For engineering, btw VTech and Purdue, I'd go with IS school. Both schools will offer good education, it's matter of what your DC gets out of college exp rather than whether those two colleges are good enough (or which one is better in this case).
Anonymous
Warning: the following is based on gut only and contains no pretension of logic or rationality. I think for me, the squeal point would probably be 15k per year. At 10k, I'd probably sigh and shrug, but anything over 15 (x 4 years) would probably feel like too much.
Anonymous
Would a $100K graduation gift for a condo or to start DC's own business make a difference to DC?
Anonymous
Why only 2 schools discussed? OP, maybe you are just trying to keep the conversation simple. DD applied to 10 fairly similar state U's. It ranged from her not getting in - to a few thousand dollars merit aid - to 1/2 tuition merit aid. I would throw more hats in the ring. We had made a list by descending cost. It was completely re-ordered once final results were in.

Anonymous
^ these were all out-of-state
Anonymous
I would forgo a kitchen remodel, a newer car or second car. - that type of thing - to assure a better college "fit" for my children. I would not forgo retirement savings. I would not saddle them with the difference in the form of debt.
Anonymous
I went to a school that was focused heavily on engineering (not tech or Purdue). A lot of the engineering students took five years to get through the program, so it might be 125K that you're looking at for OOS.
Anonymous
Anonymous wrote:Warning: the following is based on gut only and contains no pretension of logic or rationality. I think for me, the squeal point would probably be 15k per year. At 10k, I'd probably sigh and shrug, but anything over 15 (x 4 years) would probably feel like too much.

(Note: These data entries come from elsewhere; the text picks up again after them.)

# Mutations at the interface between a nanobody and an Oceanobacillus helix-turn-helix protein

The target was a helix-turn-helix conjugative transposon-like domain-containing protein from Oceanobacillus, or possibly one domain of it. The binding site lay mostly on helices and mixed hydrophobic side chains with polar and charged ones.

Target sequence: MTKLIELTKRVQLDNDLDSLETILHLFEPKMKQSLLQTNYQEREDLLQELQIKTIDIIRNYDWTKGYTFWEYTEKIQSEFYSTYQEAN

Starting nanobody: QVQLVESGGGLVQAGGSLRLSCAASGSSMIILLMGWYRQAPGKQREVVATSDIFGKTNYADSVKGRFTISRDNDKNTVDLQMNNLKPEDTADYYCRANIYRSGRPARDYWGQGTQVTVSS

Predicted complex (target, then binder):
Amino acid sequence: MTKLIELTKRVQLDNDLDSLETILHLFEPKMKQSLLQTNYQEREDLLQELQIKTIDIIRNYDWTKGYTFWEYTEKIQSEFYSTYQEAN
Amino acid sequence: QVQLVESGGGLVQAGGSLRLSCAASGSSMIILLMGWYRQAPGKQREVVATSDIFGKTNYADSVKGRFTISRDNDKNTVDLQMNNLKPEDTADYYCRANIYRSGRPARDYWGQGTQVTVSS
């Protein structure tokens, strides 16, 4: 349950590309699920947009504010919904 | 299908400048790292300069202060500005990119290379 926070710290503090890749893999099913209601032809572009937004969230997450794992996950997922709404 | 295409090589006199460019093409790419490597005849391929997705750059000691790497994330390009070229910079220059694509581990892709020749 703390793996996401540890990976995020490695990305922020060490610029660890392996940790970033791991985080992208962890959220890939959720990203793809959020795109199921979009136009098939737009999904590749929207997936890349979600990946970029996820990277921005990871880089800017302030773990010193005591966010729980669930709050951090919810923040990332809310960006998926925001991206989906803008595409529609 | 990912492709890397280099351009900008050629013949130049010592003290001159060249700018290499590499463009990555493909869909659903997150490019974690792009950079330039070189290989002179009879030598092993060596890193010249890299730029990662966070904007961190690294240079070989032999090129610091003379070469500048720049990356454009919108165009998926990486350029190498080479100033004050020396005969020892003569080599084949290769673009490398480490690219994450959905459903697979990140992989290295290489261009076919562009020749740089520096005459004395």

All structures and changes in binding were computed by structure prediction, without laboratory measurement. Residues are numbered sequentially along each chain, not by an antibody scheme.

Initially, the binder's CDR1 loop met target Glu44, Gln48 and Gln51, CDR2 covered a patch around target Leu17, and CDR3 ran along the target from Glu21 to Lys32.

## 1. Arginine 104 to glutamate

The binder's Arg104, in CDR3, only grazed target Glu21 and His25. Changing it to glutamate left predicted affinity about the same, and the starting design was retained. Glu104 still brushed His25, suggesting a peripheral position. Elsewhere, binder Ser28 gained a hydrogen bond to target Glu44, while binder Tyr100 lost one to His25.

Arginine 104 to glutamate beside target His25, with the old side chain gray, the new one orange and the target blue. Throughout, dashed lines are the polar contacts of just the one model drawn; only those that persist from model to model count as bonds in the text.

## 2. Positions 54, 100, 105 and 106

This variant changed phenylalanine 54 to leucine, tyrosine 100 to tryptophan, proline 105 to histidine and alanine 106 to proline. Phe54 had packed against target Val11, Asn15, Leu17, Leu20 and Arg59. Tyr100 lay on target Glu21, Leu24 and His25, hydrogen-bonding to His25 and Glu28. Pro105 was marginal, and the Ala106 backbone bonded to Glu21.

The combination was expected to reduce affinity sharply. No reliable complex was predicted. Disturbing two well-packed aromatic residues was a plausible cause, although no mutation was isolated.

I like the notion of a squeal point, lol. Mine is lower, though, somewhere between $5k and $10k per year.
Anonymous
Anonymous wrote:I would forgo a kitchen remodel, a newer car or second car. - that type of thing - to assure a better college "fit" for my children. I would not forgo retirement savings. I would not saddle them with the difference in the form of debt.


I'm already forgoing a kitchen remodel AND a newer car just to assure the state school. :-/
Anonymous
If you are the op, you've answered your question.
Anonymous
I know many students who started as engineer majors but switched. I would never choose a school based solely on the premise that my 18 y/o has already figured out what he wants to do with his life. He may stick with engineering, he may not. Make sure you'll be happy with the school regardless.
Anonymous
If your DC intends to stay in this region, VTech is fine. Nationally Purdue has a far better reputation for engineering.
Anonymous
Anonymous wrote:My child attends a DCPS HS, therefore we aren't faced with this issue. I would however, want my child to attend a schools that's the right fit vs it's cost.


What? I don't understand your point about DCPS.
Anonymous
Does your kid want to live in Chicago for the rest of his life? That would be a big consideration for me.
Anonymous
Anonymous wrote:
Anonymous wrote:My child attends a DCPS HS, therefore we aren't faced with this issue. I would however, want my child to attend a schools that's the right fit vs it's cost.


What? I don't understand your point about DCPS.


They are out of state everywhere, so there isn't a big difference in tuitions between two different state schools.